What made you want to work on a picture book?
I love the beauty and detail of picture books and have always admired children’s illustrators. I never thought I would illustrate a book myself since I’m not trained as an illustrator, but I jumped on board when the opportunity presented itself.
How did you research this project? How did you decide on the style to use for these illustrations?
I used my paper cut style for the illustrations. Each page is hand cut and lined with tissue paper and kraft paper. After reading the manuscript, I researched every part of Grandma’s life by watching documentaries on PBS and YouTube and reading articles and books about her, her family, and the trial.
It is stimulating content. How did you keep the images appropriate for younger readers?

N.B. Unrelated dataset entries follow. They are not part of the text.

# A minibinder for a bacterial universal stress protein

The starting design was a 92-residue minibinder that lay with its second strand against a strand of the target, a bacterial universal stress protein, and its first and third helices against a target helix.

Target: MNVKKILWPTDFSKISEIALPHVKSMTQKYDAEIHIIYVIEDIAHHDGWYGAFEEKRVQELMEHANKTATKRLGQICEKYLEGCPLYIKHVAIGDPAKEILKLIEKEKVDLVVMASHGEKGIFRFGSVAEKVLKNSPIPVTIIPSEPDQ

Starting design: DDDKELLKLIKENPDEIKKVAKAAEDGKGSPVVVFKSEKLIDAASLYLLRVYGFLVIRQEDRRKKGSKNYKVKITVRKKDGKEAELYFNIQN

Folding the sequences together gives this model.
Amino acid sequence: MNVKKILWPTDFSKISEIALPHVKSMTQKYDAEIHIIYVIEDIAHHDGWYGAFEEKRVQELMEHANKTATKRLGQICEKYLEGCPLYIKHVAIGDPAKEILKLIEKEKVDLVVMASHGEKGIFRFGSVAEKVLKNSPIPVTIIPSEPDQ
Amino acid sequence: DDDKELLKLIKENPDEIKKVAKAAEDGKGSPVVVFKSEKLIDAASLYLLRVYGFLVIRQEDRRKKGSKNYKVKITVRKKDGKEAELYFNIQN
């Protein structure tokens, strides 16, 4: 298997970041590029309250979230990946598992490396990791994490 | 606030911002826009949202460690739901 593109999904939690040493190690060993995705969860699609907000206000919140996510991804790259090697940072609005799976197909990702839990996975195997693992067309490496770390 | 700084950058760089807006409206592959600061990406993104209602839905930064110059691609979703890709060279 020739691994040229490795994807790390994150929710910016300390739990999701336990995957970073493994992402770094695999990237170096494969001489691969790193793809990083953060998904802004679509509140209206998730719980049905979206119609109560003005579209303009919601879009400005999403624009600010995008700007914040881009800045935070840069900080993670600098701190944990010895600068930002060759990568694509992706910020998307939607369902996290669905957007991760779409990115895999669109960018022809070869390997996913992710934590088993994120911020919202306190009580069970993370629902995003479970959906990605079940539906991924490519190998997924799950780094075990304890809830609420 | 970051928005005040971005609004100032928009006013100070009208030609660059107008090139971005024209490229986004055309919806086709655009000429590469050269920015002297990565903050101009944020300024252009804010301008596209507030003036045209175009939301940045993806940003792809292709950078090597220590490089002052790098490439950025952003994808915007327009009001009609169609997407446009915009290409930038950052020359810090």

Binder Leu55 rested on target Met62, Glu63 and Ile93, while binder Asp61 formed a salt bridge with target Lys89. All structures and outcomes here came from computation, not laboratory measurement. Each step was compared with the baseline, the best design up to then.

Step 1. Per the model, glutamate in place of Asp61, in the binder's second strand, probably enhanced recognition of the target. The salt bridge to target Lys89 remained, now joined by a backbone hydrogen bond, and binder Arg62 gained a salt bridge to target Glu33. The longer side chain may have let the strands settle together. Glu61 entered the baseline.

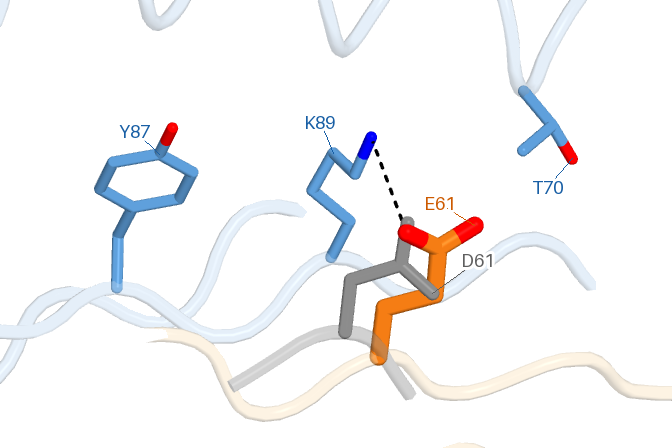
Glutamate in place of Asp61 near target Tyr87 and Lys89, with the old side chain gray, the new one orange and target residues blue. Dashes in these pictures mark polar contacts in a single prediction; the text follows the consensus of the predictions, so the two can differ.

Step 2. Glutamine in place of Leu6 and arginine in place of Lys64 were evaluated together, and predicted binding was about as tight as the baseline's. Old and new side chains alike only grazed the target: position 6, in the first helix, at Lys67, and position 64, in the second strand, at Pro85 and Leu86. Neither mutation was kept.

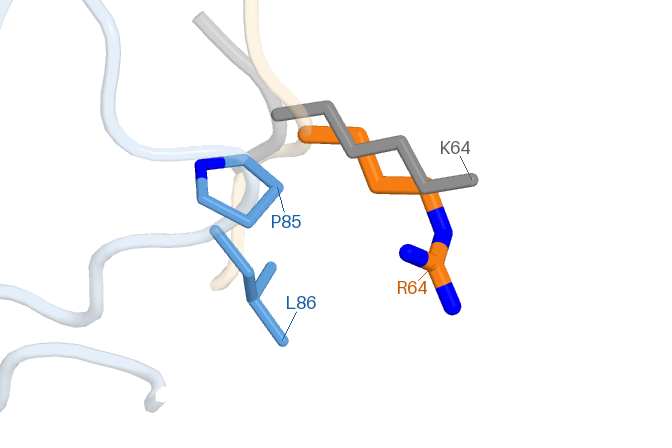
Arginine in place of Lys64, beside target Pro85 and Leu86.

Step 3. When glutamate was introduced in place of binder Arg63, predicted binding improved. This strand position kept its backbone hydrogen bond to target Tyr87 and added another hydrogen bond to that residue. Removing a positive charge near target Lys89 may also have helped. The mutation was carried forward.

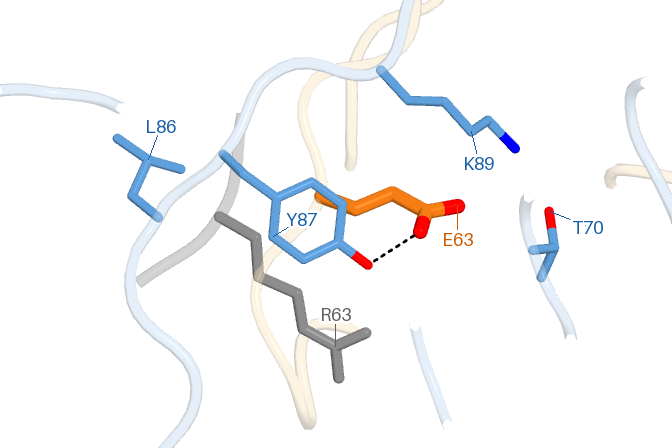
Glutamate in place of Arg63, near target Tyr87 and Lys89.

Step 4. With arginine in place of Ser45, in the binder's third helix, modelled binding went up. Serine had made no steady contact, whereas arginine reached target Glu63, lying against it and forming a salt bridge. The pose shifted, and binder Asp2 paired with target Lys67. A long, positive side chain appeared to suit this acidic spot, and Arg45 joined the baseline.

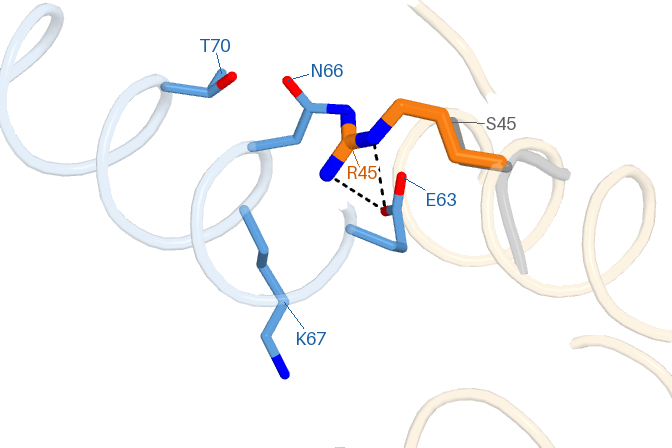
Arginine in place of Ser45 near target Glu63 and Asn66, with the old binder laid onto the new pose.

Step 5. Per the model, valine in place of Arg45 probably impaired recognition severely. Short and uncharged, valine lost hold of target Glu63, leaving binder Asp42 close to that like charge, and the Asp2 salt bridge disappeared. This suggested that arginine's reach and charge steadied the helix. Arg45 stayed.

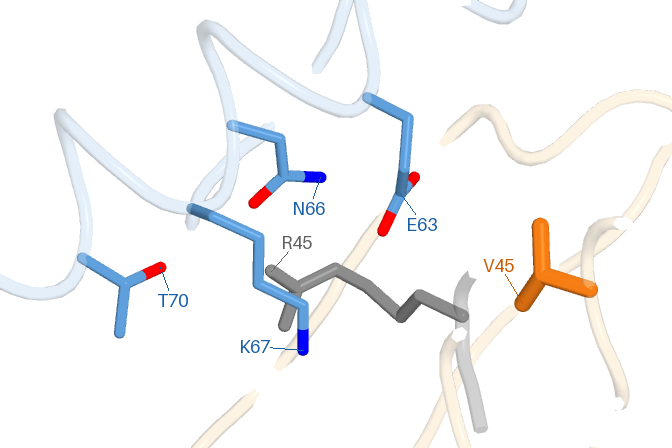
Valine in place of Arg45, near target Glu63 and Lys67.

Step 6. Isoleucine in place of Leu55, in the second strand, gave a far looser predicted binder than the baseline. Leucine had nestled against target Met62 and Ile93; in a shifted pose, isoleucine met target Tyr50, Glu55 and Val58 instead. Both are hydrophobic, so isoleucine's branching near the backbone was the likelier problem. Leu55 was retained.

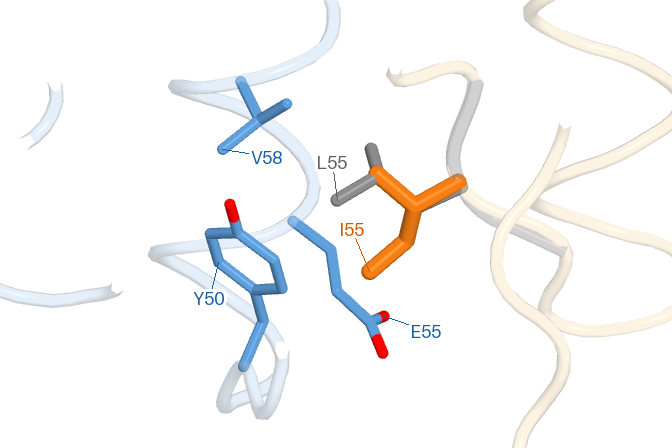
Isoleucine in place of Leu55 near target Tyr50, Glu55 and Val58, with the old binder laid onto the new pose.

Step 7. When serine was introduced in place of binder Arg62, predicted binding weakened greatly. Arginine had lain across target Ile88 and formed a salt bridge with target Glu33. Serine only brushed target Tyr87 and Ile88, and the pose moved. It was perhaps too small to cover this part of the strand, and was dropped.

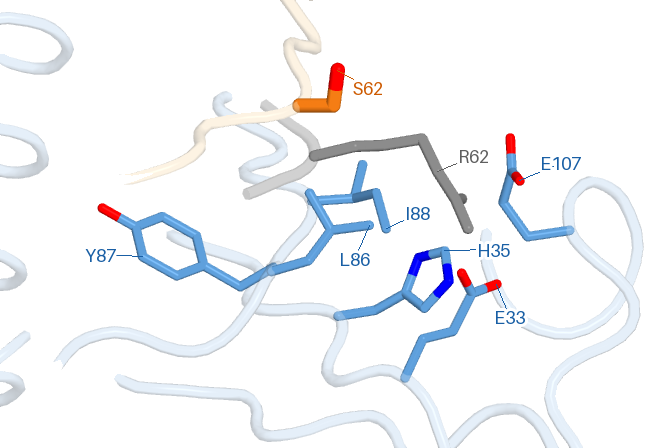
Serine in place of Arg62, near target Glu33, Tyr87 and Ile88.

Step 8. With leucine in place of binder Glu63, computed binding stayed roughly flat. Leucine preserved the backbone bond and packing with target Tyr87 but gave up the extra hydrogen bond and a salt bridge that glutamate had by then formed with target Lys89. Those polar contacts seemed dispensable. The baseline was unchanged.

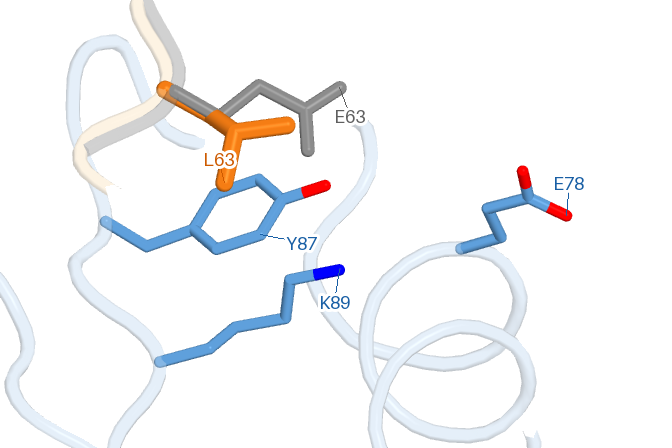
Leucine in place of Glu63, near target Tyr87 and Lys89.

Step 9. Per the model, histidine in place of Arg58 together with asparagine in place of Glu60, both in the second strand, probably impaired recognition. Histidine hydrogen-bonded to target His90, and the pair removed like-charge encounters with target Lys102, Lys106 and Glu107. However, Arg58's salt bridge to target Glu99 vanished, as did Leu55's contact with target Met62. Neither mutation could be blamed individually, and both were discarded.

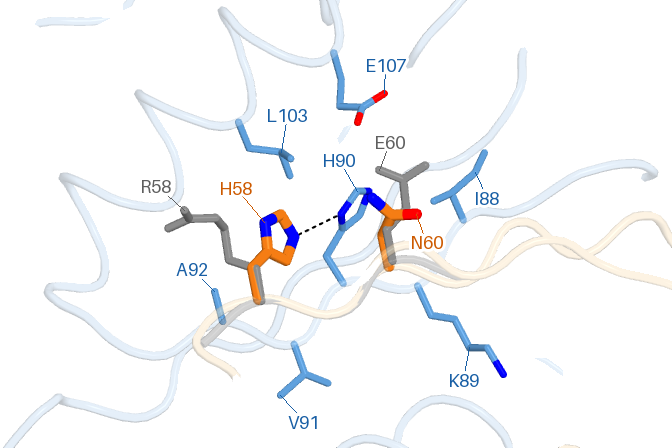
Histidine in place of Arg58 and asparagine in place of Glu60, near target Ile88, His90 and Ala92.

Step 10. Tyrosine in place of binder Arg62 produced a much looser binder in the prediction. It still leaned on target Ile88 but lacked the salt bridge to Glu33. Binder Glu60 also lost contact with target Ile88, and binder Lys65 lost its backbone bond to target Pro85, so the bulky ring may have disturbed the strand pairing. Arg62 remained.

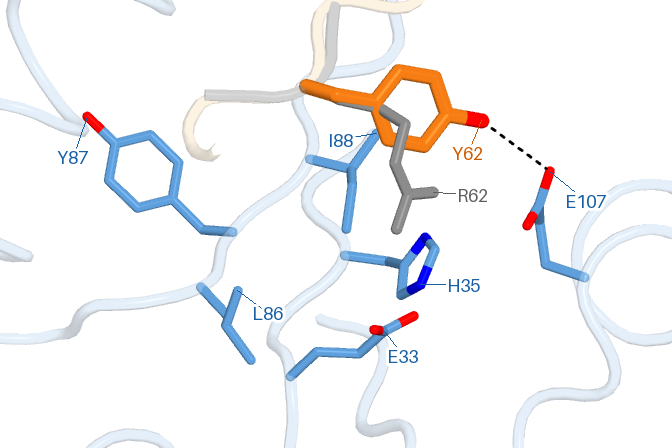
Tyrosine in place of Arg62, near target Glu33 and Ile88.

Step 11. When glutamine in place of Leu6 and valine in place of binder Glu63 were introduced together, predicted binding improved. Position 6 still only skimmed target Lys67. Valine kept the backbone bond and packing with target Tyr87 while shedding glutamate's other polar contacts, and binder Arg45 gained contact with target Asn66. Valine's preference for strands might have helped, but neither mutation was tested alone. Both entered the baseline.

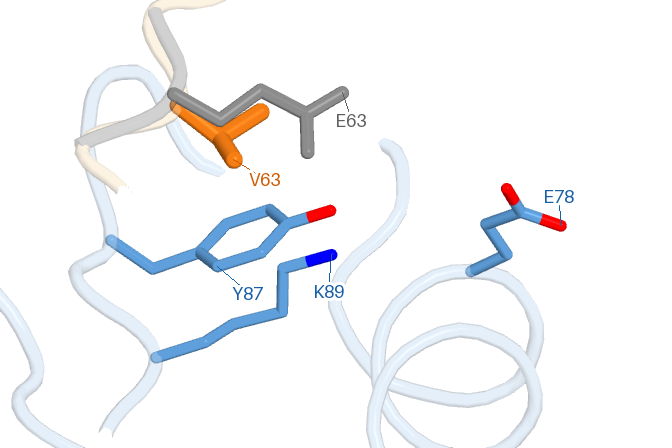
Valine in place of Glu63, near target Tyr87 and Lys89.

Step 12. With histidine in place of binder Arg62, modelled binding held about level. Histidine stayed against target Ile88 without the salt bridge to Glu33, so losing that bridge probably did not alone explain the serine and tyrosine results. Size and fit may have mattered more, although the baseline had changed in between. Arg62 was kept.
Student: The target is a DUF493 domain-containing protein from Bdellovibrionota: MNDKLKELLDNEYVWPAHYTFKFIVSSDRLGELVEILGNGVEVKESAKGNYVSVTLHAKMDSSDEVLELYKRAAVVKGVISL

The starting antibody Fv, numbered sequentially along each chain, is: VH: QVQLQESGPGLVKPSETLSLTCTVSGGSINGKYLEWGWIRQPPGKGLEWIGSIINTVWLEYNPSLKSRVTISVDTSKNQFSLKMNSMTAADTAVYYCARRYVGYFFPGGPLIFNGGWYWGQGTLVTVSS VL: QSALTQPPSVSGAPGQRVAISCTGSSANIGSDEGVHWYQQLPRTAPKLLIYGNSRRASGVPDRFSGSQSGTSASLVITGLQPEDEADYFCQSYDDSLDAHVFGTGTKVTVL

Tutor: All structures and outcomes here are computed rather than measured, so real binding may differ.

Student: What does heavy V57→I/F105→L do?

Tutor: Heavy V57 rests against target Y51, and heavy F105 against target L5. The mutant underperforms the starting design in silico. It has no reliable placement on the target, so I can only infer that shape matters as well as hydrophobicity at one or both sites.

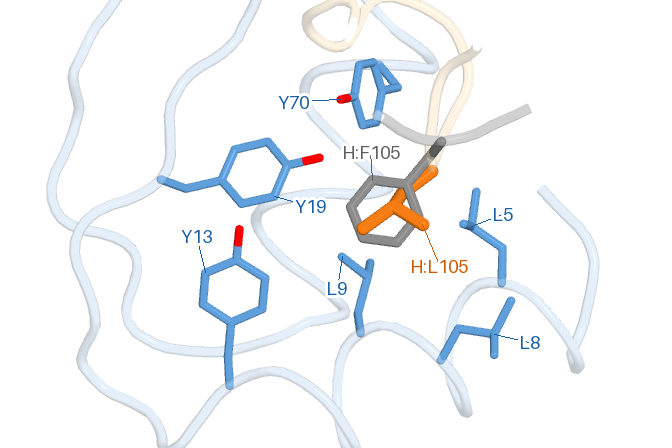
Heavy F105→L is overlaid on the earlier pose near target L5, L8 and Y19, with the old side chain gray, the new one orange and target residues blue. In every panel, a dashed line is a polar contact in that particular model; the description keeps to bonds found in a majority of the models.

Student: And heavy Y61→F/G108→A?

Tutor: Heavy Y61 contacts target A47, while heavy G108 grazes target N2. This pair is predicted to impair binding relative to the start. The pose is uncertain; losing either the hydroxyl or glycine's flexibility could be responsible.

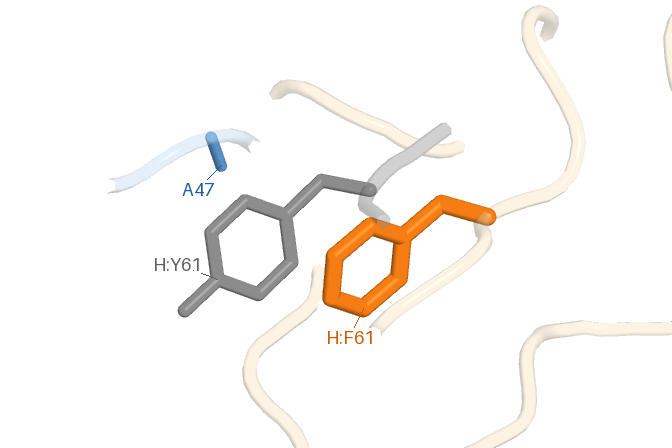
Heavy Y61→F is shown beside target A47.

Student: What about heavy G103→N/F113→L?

The book is for everyone [including] younger age groups. I illustrated and focused on what I thought young readers could relate to, such as moving to a new town, being with family, feelings of abandonment from a parent, love and devotion from a mother, school achievements, being sick, and feelings of joy and sadness. I kept the art simple but punchy and didn’t add a lot of background details to make each page easy to digest.
Were there any particularly difficult images to create?
Several pages were extremely difficult to illustrate. I had to think a lot with the editor and sketch several designs before coming up with a strong and impactful design for these pages. I am grateful to have had the time and the grace to secure the best illustrations for the book. The most difficult pages to illustrate dealt with death – there are about five pages that cover this – Jim Crow laws and the murder trial. I wanted the art to complement the text and suggest what happened to the reader – not to fully illustrate the text.